*** Begin section ***

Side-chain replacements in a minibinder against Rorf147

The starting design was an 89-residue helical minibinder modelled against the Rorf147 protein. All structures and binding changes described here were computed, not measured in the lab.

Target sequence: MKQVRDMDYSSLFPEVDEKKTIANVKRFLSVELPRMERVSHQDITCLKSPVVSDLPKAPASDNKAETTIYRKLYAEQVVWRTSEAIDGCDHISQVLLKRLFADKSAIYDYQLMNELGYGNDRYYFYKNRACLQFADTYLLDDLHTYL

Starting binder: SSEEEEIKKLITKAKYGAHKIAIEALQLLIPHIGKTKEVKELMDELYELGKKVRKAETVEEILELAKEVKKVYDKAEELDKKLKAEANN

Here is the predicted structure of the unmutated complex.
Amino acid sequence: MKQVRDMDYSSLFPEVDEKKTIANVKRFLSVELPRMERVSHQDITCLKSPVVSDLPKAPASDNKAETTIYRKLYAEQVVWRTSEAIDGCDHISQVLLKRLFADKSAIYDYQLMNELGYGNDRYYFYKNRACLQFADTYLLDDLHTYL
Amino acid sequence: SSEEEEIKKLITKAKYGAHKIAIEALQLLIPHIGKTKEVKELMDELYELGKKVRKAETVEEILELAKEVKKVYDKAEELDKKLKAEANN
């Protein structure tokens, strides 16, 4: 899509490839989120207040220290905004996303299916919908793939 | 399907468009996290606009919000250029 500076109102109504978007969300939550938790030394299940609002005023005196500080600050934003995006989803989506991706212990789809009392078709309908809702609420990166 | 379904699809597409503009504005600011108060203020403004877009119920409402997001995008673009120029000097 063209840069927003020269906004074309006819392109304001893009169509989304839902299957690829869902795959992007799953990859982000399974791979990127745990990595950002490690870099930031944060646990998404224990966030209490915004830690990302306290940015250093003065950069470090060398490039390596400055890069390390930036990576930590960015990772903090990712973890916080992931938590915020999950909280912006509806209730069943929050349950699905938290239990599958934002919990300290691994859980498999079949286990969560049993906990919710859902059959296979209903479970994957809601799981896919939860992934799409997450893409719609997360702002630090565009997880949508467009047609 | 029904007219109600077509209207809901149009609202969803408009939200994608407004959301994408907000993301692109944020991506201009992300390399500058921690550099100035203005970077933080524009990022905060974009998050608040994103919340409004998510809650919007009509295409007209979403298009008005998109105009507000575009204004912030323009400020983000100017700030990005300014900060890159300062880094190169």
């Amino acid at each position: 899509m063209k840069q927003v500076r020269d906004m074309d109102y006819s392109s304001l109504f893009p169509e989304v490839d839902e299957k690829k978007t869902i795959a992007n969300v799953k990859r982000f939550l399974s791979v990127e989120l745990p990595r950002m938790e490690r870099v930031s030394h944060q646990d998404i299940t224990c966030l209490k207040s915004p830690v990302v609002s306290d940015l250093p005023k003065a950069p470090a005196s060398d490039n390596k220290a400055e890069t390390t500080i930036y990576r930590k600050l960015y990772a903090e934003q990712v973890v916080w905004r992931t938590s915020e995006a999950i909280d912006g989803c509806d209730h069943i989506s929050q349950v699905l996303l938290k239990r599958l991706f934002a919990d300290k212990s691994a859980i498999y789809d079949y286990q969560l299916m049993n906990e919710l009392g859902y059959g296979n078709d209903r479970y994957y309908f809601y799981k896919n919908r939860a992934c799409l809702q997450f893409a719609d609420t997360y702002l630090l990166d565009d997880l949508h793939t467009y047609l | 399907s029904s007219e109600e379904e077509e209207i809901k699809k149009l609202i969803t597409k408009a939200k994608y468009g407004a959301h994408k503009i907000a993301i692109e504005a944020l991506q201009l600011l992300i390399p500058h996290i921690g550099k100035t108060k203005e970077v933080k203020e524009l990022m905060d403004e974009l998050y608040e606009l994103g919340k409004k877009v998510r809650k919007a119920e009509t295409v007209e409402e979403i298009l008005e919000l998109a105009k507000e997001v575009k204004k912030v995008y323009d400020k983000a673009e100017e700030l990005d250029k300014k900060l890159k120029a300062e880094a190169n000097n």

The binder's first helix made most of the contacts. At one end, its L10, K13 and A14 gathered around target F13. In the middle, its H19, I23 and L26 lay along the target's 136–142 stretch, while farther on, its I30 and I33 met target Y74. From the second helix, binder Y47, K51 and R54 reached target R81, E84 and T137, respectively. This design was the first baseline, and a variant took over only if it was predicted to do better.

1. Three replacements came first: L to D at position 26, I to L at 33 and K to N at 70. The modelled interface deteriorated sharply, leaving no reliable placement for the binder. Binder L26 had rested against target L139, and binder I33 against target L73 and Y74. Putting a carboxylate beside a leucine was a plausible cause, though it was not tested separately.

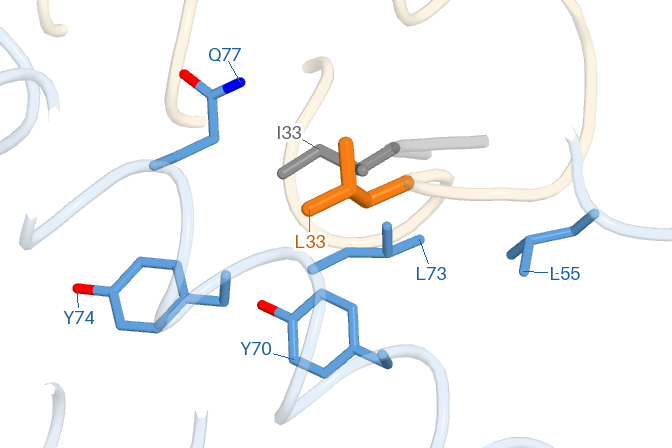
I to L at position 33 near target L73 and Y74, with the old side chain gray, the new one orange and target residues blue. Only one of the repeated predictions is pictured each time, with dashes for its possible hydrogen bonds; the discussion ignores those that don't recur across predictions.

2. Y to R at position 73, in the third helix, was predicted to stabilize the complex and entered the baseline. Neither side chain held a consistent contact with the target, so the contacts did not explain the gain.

*** End section ***

▶ [ASSIGNMENT]:
Scan the data above for the word "with" and report every line where it is found.

▶ [RESULT OF THE EXERCISE]:
I to L at position 33 near target L73 and Y74, with the old side chain gray, the new one orange and target residues blue. Only one of the repeated predictions is pictured each time, with dashes for its possible hydrogen bonds; the discussion ignores those that don't recur across predictions.
2. Y to R at position 73, in the third helix, was predicted to stabilize the complex and entered the baseline. Neither side chain held a consistent contact with the target, so the contacts did not explain the gain.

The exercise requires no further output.